Our alumni board, personally speaking
Alumna of Law, Retired, Voluntary Patient's Representative of the Joint National Committee, Bremen
Volunteering…that’s all well and good, but it also means work. Why do you serve on the board of the alumni association?
In the 1980s I did the “one phase” law programme at Uni Bremen [where practice was integrated into the degree]. Even then volunteering was important to me, so as a student I was active in AStA and then in the staff training council. I am of the view that in a democratic society, social engagement should be an obligation. You shouldn't be able to become a leader without a record of qualified volunteer service. That is admittedly a radical opinion, but in the times we’re living in, it’s an especially important consideration. At any rate, I like to give back something of what society has made possible for me. I love all of the very different kinds of volunteer work that I do and will never get tired of staying engaged.
What was an alumni experience where you thought: “Wow, what a great association!”?
In the organisation of Uni Bremen’s 50th anniversary commemorations, we were full of ideas and incredibly well positioned. Corona put a damper on some of our plans, but we were still able to put on a great programme. I am particularly proud of the talk series "Simply Change the World” that we did together with Radio Bremen and the university. It was exciting, informative and forward-looking.

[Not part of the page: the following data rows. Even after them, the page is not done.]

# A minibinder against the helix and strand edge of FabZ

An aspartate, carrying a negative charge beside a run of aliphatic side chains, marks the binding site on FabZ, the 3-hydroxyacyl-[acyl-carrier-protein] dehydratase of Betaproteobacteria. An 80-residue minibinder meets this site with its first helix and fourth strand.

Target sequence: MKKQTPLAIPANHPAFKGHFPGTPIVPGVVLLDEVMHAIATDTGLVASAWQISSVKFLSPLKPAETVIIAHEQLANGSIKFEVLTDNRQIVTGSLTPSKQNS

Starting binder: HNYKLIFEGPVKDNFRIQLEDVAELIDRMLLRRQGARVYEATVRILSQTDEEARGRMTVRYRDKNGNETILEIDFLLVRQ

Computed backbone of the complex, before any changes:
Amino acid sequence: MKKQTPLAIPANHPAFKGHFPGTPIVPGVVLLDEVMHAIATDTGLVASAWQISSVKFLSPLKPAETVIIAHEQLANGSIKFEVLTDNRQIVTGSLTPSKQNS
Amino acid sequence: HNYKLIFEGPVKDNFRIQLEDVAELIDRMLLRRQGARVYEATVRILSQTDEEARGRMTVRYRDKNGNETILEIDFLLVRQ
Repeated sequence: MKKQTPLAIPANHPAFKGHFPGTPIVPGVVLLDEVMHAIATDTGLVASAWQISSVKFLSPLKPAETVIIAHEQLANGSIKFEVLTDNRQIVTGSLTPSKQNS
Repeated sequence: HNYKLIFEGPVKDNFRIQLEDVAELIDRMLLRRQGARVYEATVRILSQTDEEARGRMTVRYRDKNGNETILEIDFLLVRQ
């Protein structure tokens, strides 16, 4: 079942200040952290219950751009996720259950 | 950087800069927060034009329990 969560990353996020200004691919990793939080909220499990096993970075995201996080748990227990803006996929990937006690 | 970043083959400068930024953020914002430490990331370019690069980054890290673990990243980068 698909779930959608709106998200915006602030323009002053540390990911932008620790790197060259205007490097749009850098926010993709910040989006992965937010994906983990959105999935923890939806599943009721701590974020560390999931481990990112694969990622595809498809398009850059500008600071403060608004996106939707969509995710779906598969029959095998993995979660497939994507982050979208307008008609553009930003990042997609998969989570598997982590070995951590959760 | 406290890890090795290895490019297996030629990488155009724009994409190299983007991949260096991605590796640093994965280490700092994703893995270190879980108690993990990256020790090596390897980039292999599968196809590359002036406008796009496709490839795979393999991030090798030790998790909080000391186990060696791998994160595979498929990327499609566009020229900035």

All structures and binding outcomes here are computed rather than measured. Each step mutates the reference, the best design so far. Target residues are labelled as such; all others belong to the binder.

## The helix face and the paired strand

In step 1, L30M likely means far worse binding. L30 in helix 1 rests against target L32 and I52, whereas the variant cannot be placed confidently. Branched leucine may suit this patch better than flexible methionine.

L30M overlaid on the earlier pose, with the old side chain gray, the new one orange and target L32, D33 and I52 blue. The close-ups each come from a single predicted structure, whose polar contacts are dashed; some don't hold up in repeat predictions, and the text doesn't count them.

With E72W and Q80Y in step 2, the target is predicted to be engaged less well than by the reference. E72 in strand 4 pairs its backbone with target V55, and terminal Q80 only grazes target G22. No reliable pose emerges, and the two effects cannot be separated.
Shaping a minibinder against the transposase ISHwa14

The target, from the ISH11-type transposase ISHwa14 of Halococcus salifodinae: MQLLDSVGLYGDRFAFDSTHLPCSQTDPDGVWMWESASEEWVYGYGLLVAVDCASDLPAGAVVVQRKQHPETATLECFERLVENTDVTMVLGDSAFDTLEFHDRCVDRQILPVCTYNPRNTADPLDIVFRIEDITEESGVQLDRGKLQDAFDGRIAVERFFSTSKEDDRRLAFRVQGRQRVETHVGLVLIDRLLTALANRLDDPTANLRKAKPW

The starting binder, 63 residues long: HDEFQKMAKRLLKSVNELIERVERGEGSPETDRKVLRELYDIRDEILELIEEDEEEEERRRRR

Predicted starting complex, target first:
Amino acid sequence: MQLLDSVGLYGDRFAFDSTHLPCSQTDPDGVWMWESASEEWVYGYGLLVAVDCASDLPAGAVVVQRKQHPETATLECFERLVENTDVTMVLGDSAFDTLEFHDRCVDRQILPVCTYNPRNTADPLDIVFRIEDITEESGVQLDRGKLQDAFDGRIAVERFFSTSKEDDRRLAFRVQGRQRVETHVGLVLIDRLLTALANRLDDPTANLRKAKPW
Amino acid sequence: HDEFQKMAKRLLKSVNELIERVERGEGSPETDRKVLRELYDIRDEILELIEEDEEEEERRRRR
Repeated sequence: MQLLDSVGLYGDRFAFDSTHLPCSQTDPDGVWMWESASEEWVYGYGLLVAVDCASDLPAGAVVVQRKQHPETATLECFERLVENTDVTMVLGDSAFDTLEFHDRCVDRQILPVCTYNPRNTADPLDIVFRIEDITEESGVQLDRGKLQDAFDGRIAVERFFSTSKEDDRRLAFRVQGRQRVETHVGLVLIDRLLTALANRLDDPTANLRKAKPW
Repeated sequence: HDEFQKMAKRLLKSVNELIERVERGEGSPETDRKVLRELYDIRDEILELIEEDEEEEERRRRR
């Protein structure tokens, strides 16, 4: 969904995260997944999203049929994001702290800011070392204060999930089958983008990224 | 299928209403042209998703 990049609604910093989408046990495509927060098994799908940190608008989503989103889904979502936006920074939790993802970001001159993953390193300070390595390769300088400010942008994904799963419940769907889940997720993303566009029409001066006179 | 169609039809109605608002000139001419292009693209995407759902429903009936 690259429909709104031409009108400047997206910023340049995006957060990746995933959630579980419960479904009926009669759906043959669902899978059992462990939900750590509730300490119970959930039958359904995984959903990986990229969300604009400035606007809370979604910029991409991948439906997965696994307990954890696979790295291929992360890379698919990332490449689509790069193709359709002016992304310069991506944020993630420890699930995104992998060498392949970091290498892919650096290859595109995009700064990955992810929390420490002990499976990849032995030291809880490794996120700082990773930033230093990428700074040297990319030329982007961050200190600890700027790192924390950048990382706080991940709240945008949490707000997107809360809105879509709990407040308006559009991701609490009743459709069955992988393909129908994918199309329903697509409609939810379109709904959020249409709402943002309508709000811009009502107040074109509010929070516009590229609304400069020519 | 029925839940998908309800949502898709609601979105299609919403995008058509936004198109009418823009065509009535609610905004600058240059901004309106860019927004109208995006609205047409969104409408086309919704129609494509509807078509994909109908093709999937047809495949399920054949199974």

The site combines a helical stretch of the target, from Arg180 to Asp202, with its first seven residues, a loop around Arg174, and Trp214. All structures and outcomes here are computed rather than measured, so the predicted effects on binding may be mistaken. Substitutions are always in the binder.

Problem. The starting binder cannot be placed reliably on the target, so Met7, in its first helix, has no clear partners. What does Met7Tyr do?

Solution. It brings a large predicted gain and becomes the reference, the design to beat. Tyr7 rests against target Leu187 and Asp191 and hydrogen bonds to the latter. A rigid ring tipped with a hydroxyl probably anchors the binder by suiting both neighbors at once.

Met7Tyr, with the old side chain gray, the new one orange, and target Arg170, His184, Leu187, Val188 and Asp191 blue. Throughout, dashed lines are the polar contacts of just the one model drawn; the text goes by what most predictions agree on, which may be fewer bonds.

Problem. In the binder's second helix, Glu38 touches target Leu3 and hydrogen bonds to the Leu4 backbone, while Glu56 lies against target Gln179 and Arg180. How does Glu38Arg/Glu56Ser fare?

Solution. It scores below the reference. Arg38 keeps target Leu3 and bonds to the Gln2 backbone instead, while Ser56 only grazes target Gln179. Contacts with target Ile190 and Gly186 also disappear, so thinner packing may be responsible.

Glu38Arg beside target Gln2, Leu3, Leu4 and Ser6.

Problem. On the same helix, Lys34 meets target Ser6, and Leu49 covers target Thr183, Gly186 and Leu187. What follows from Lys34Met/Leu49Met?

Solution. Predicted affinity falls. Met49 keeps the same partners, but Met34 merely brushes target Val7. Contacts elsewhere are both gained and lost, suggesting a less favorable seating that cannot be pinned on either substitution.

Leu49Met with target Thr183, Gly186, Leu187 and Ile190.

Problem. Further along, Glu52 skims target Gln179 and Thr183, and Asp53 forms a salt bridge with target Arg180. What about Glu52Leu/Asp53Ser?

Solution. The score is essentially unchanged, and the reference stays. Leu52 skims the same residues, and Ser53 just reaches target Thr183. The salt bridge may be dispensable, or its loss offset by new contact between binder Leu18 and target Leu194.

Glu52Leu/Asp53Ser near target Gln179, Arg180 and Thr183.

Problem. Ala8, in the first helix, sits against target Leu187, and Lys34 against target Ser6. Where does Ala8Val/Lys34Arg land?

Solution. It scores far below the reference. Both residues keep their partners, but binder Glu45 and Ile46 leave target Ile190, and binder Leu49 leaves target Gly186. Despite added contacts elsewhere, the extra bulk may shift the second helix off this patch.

When have you thought: "We could do better”?
Oh, there's surely some time or another. But in any case for me, it’s important that we continue to look forward in an innovative way and always keep sight of our goals, overcome any problems and don't get bogged down by obstacles.
Uni Bremen alumni in ten years: What will be different from today?
I hope that by then we will have grown even more and that we will be one of the big players among Bremen's associations and, being well networked, will play a role not just within the university. It will be important that the university, and with it the alumni association, can play a significant role in civil society. Academia belongs in the city. But the association should not only be visible and active in Bremen, it should also have a well-functioning international network. In addition, there should be a focus on networking with former employees.
About your time studying/working at Uni Bremen, what makes you say: “I wouldn’t miss that for anything!”?
I didn’t only study at the university, I also worked in the student union before that. Both experiences were very formative for me and I valued that time highly. It’s when I learned how to do interdisciplinary and academic work, which I can still apply today. It’s also when I started building up my extensive network. And I’m happy to say, that process is still ongoing, never finished.
When you’re not busy with alumni and the University of Bremen, what else is important to you in life?
I’ve been nominally retired for a few years now, but when I look at my various volunteer positions, the workload amounts to about half a job. The difference is that now I have the advantage of being able to choose the work that I enjoy and the people I would like to work with. That’s not always possible in the normal work world. I would like to keep contributing – politically, socially, bringing my competencies – and to establish larger networks in the different areas where I work or am involved.